自動販売機の寿命は一般的に10年と言われているが、屋外設置のものは、特に破損や汚れ、機能不良が発生する。適切なメンテナンスを行うことで廃棄物の削減を図る一方、それでも廃棄処分すべき自動販売機については、盗難防止機材やパネル関連、押しボタンといった再利用可能な部品やフロンガスや蛍光灯、ニッカド電池など徹底的に事前選別して適正処理を行っている。また、自動販売機の80%を占める鉄などは、あらゆる鉄製品に完全にリサイクルされる。

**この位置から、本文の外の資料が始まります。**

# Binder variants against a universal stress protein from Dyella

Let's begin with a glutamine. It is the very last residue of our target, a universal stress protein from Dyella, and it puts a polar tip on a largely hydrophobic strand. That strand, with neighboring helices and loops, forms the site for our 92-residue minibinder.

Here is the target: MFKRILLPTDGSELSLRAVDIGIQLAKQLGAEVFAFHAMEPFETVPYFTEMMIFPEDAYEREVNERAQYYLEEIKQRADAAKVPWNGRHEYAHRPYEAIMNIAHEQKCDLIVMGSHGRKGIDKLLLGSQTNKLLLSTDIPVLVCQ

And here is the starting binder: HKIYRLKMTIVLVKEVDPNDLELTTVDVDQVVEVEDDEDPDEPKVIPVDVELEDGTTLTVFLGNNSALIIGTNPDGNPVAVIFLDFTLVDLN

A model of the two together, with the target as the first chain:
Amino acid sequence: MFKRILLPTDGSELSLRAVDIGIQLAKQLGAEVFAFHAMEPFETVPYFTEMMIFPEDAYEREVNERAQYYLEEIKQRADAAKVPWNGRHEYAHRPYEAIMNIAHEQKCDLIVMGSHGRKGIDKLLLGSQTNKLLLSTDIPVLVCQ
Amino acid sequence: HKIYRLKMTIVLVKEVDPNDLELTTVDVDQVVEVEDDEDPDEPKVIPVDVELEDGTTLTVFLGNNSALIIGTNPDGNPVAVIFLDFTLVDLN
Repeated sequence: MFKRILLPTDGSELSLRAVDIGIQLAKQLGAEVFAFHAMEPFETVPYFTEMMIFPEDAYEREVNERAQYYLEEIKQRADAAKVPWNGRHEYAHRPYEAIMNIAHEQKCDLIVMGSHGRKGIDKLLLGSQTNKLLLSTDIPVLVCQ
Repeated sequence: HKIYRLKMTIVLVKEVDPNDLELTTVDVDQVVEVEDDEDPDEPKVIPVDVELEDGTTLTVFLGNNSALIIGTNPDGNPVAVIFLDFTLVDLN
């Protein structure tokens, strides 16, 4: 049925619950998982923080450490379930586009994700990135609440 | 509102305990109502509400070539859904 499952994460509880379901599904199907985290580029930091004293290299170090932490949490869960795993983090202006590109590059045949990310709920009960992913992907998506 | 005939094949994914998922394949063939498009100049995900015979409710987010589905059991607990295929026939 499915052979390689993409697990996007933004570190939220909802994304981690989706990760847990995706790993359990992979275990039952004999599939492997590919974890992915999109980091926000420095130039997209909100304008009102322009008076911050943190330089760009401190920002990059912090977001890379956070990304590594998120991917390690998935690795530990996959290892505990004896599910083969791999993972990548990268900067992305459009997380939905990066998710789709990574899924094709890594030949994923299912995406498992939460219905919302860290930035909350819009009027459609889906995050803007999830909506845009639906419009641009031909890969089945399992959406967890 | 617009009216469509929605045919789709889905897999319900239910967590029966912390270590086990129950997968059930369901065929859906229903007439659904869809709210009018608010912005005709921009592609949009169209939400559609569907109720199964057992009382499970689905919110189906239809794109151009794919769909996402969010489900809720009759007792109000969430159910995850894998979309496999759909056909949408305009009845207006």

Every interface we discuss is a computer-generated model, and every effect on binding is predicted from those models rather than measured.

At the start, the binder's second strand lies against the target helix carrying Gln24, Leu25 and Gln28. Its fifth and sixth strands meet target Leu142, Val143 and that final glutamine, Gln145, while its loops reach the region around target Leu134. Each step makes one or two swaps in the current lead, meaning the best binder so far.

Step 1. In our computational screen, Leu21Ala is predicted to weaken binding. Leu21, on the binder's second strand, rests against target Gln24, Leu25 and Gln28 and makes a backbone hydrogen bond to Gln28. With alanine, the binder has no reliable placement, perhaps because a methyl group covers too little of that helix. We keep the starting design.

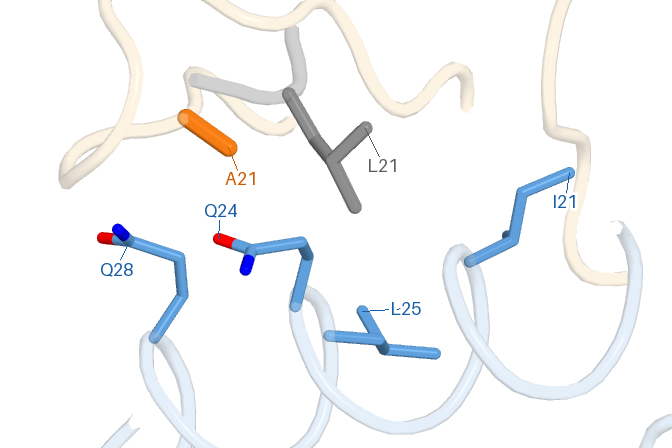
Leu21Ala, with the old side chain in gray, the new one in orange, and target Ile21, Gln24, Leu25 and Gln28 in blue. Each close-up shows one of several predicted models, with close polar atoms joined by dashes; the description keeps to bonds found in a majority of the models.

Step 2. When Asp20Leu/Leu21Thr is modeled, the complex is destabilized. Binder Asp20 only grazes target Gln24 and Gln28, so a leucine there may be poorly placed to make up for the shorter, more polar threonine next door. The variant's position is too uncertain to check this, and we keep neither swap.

使用済み容器に対する取り組みも積極的に行われている。自動販売機の設置の際は、脇に空き容器を分別して入れる箱を設置している。「容器は、清涼飲料のおいしさを届けるために色々な種類の中から最適なものが模索され、商品の仕様に合うものが開発、採用されてきました。今はそれらのリサイクルについて、より良い方法を考え、実践しているところです」(芳田専務理事)。容器の特性に応じた分別収集の呼びかけが行われ、消費者の協力を求めているのが現状だ。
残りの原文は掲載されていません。